Throughout space there is a uniform electric field in the -y direction of strength E = 540 N/C. There is no gravity. At t = 0, a particle with mass m = 3 g and charge q = -17 µC is at the origin moving with a velocity v0 = 25 m/s at an angle θ = 25° above the x-axis. (a) What is the magnitude of the force acting on this particle? F = 0.00918N (b) At t = 6.5 s, what are the x- and y-coordinates of the position of the particle? x = ? y = ? HELP: Recall and apply the kinematic expressions for 2-D projectile motion from mechanics. E = F/Q = (KQ)/r^2 Range = (vo^2*sin(2Θ))/g Trajectory = x*tan(Θ)-(1/2)((g*x^2)/(vo^2*cos^2(Θ)) v = vo+at x = xo + v0t+(1/2)at^2 v^2-vo^2 = 2a(x-xo) Ok pt a.) was really easy but I'm completely stuck on part b. It says to use kinematics equations but I don't see how that can work. We're not given acceleration and we're told gravity is not acting on the particle, and we don't know the speed at t=6.5s. I thought maybe I could set the force from pt a equal to m*a and that gave me 3.06 but the coordinates I got were not correct. Am I suppose to assume that the acceleration is zero since the electric force field is constant?

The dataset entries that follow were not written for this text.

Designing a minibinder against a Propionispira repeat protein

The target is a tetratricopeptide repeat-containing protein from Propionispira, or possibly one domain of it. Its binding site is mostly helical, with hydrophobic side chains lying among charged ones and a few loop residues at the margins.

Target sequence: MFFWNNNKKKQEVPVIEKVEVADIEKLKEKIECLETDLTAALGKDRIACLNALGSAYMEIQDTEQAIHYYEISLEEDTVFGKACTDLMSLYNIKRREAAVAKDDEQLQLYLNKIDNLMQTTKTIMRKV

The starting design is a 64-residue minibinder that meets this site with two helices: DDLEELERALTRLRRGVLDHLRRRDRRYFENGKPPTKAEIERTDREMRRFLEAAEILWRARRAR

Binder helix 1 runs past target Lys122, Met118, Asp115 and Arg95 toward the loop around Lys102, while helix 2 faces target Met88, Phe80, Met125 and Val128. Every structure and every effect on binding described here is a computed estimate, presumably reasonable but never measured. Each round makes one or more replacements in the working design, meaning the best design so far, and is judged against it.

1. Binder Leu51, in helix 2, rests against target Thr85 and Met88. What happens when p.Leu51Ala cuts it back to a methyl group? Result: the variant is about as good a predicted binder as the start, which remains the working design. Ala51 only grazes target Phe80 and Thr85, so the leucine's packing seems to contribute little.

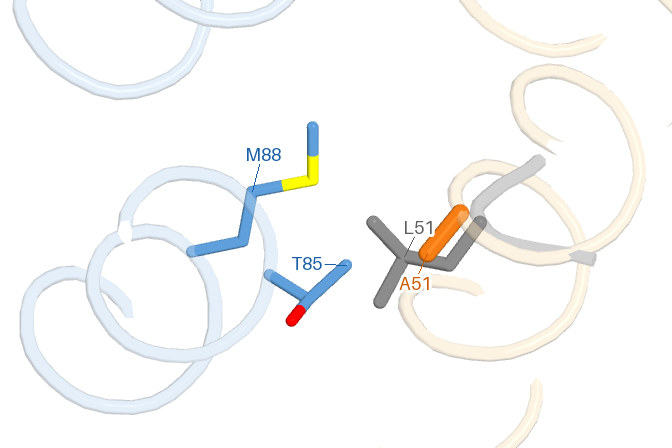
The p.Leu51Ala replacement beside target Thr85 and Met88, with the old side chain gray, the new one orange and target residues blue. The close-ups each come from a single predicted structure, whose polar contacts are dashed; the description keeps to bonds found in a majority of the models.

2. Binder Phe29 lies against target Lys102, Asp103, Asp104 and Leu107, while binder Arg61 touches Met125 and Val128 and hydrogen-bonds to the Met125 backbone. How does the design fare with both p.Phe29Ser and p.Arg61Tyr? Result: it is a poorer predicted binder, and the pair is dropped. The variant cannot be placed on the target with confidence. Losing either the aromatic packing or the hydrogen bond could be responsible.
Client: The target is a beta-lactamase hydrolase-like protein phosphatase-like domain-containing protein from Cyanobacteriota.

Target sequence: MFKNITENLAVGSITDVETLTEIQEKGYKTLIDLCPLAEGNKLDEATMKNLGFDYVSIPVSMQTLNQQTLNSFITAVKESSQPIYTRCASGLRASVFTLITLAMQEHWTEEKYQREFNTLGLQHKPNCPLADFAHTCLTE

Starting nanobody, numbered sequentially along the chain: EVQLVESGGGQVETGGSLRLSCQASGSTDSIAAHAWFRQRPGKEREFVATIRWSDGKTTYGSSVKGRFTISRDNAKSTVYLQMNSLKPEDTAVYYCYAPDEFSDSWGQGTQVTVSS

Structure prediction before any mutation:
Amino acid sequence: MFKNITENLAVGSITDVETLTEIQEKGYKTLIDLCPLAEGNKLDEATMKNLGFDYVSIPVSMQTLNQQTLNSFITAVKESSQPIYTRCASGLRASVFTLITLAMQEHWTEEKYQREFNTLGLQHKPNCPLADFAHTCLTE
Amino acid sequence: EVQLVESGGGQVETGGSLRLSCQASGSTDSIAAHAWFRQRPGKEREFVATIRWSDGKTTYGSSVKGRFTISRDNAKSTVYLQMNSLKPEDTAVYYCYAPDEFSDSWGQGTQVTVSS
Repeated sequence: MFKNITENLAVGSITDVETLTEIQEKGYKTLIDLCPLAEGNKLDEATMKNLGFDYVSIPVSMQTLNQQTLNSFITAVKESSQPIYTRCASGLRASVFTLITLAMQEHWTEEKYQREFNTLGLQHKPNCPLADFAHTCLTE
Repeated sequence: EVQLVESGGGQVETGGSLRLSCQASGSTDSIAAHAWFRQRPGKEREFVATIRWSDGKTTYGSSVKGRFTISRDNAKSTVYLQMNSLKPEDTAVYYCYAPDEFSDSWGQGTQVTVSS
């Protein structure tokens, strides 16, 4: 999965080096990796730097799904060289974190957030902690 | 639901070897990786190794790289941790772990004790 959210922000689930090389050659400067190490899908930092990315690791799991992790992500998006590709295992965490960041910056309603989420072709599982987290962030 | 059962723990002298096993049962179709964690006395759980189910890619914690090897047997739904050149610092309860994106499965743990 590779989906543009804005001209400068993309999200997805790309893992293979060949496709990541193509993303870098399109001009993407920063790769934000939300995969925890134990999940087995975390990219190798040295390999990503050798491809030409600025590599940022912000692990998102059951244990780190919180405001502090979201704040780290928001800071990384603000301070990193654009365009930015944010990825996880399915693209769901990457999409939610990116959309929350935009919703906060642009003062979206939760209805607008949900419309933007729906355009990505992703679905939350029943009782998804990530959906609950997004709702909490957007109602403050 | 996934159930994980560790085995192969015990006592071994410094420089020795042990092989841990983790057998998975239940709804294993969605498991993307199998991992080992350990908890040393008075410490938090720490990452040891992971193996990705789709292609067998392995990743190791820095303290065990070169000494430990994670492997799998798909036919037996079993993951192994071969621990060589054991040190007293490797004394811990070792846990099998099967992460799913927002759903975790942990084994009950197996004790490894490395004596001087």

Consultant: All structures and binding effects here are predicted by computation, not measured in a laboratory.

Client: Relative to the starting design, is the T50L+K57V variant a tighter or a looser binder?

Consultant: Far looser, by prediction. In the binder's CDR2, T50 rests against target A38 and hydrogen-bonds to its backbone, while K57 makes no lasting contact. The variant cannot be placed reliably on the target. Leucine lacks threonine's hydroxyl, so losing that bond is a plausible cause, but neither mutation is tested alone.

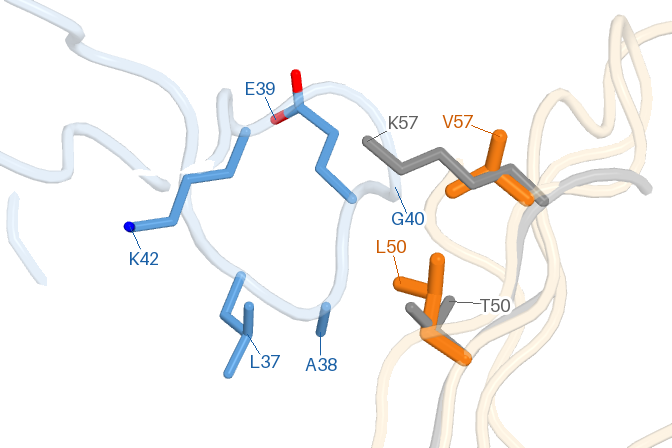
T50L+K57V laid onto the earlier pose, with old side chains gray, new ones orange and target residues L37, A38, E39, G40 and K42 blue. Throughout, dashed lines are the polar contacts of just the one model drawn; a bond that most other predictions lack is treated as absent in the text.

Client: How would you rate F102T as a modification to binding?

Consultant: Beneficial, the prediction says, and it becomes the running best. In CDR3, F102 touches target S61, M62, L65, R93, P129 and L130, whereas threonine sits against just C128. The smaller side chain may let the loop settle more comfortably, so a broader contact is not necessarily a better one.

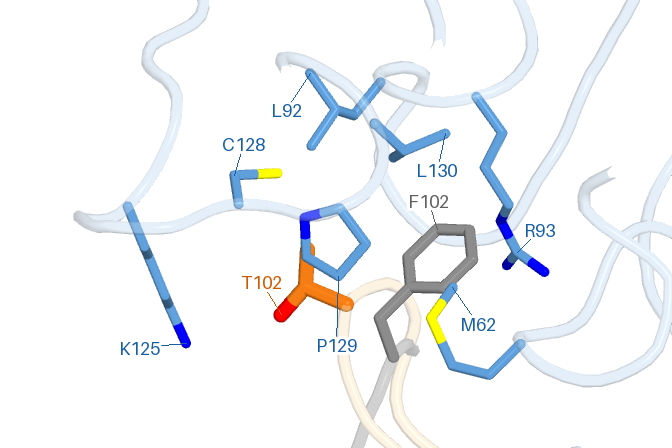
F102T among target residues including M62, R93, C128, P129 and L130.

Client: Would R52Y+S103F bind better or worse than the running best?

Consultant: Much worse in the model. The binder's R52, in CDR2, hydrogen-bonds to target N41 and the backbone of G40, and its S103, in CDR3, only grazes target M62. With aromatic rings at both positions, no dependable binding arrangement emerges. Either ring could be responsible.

You calculated a Force. YOu have the mass of the particle, so F = ma... Just gotta get the direction of the net force, thus the acceleration correct. Then use your kinematics. But dont use g, use the a you found from F=ma.. whoops, answered above.
Ok well like I said before I tried F = ma => 0.00918 = 0.003kg * a => a = 3.06 m/s^2. I then did x = x0+v0*t + 0.5*a*t^2 ==> x = 0 + 25(6.5) + 0.5(3.06)(6.5)^2 = 227.1425. I then resolved this into x and y components and got x = 205.86 and y = 95.9. These didn't work so I'm still lost.
v0 is a vector doing 25º E (and therefore F) is a vector going in the y direction. You must find the velocity in the x and y component, the force in the x and y component (in this case the x component of the force is 0), and apply kinematic's equation on each component. Hope this helps
The only difference form the classical projectile problem is that the gravitational field is replaced by the electrostatic field, they obey the same laws, only the expression of the force is different(G = mg for gravity, F = qE in this case, F plays the role of G).